Abstract: This paper analyses the effect of rising competition from Chinese exports on the skill premium of Mexican plants. Using detailed product-plant-level production data from Mexico and bilateral product-level trade data for 1994-2007, we provide evidence that Mexican plants reduce their skill premium in response to increasing competition from Chinese exports, and the effect is more pronounced among non-exporting plants. Thus, we develop a model linking competition and wage inequality between skilled and unskilled workers by introducing these two types of labour to a model with heterogeneous firms and quality differentiation. Our model predicts that tougher competition leads plants to downgrade quality, which induces a decline in the wage difference between skilled and unskilled workers. We investigate this hypothesis empirically by analysing the effect of Chinese competition on the product quality of Mexican plants. Consistent with the fall in the skill premium, we document a downgrading impact of China's rise on Mexican plants' product quality and this quality downgrading is less intense for products sold in the foreign market. These findings provide empirical support for the predictions of our model.

Abstract: This paper studies how Asian developing countries respond to the rise of China in the US market using product-level bilateral trade data from BACI-CEPII dataset for the period from 1995 to 2015. In particular, I investigate the effect of competition from rising China's exports on value, quantity, and quality of exports from Asian developing countries in the US market. I find robust evidence that Chinese competition has a non-negative effect on value and quantity of exports from Bangladesh, Vietnam, and Sri Lanka but a negative effect on exports from Indonesia, Malaysia, Philippines, India, Pakistan, and Thailand. This difference in the effects on value and quantity of exports might arise from the difference in response with respect to product quality. All countries upgrade product quality when facing tougher competition from China and more so for their comparative advantage products or products where China has a comparative advantage, but the rate of quality upgrading is higher for Bangladesh, Vietnam, and Sri Lanka. I also find that greater competitive pressure from China's exports leads to more quality upgrading for products close to the world quality frontier for Bangladesh, Vietnam, and Sri Lanka and for short-ladder products for Indonesia, Malaysia, Philippines, India, Pakistan, and Thailand.

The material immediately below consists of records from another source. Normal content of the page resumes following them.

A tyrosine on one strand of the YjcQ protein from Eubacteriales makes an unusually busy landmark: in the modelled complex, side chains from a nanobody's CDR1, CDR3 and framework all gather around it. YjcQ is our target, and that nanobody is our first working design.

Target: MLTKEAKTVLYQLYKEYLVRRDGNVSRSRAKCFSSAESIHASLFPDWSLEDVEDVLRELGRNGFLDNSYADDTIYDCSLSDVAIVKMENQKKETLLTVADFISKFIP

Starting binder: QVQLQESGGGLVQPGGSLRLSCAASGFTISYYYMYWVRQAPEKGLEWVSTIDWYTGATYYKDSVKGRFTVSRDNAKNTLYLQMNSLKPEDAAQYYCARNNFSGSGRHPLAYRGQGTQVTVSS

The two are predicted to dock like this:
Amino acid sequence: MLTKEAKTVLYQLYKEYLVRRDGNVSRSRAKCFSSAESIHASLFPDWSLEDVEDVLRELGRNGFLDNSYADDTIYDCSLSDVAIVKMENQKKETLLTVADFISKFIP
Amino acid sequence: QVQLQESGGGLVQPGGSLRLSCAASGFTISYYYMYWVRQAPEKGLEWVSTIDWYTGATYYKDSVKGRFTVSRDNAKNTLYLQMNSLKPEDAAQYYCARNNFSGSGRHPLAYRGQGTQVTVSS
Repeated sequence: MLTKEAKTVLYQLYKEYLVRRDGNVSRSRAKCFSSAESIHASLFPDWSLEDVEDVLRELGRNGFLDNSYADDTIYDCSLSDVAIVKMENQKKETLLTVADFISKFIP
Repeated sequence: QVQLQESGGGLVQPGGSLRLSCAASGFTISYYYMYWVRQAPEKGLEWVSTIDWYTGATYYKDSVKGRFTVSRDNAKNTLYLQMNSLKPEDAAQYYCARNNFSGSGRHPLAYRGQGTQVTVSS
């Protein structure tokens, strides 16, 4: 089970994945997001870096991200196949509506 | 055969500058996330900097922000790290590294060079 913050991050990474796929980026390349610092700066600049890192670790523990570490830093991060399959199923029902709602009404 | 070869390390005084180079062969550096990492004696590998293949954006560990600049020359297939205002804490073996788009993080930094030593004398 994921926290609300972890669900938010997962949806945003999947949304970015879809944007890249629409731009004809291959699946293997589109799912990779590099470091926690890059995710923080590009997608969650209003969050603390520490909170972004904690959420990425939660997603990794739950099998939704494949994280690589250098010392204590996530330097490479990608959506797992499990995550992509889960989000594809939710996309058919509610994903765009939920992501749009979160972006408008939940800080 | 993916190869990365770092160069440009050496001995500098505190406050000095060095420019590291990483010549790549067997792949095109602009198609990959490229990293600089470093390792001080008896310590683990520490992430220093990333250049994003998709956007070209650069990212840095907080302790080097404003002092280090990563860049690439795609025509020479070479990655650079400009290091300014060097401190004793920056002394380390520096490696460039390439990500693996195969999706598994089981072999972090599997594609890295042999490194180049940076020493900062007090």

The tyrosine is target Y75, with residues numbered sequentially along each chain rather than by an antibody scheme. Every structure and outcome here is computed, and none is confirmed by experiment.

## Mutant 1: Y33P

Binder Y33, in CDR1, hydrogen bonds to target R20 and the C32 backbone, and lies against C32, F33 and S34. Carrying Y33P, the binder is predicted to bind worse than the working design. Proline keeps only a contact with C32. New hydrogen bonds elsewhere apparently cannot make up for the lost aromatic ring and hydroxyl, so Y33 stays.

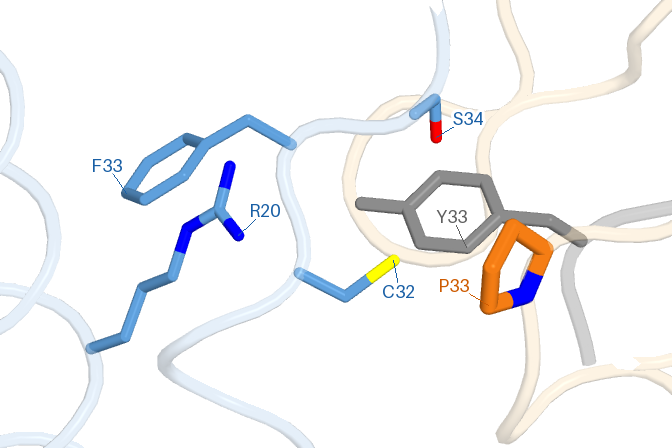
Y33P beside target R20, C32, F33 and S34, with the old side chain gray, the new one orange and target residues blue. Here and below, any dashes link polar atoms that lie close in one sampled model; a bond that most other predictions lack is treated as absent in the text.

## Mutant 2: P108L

Global Value Chains and Productivity: Micro Evidence from Estonia - IMF Working Paper No. 20/117, with Philippe Wingender and Cheikh A. Gueye

Abstract: We explore empirically the impact of GVC participation on productivity in Estonia using firm-level data from 2000 to 2016. We find that higher GVC participation at the industry level significantly boosts productivity at both the industry and the firm level. Frontier firms, large firms, and exporting firms also benefit more from GVC participation than non-frontier firms, small firms, and non-exporting firms. We also find that GVC participation of downstream industries has a negative correlation with productivity. Frontier firms and large firms benefit more from GVC participation of upstream industries, while non-frontier firms and small firms benefit more from GVC participation of downstream industries. Our results suggest that policies designed to promote participation in GVCs are important to raise aggregate productivity and potential growth in Estonia.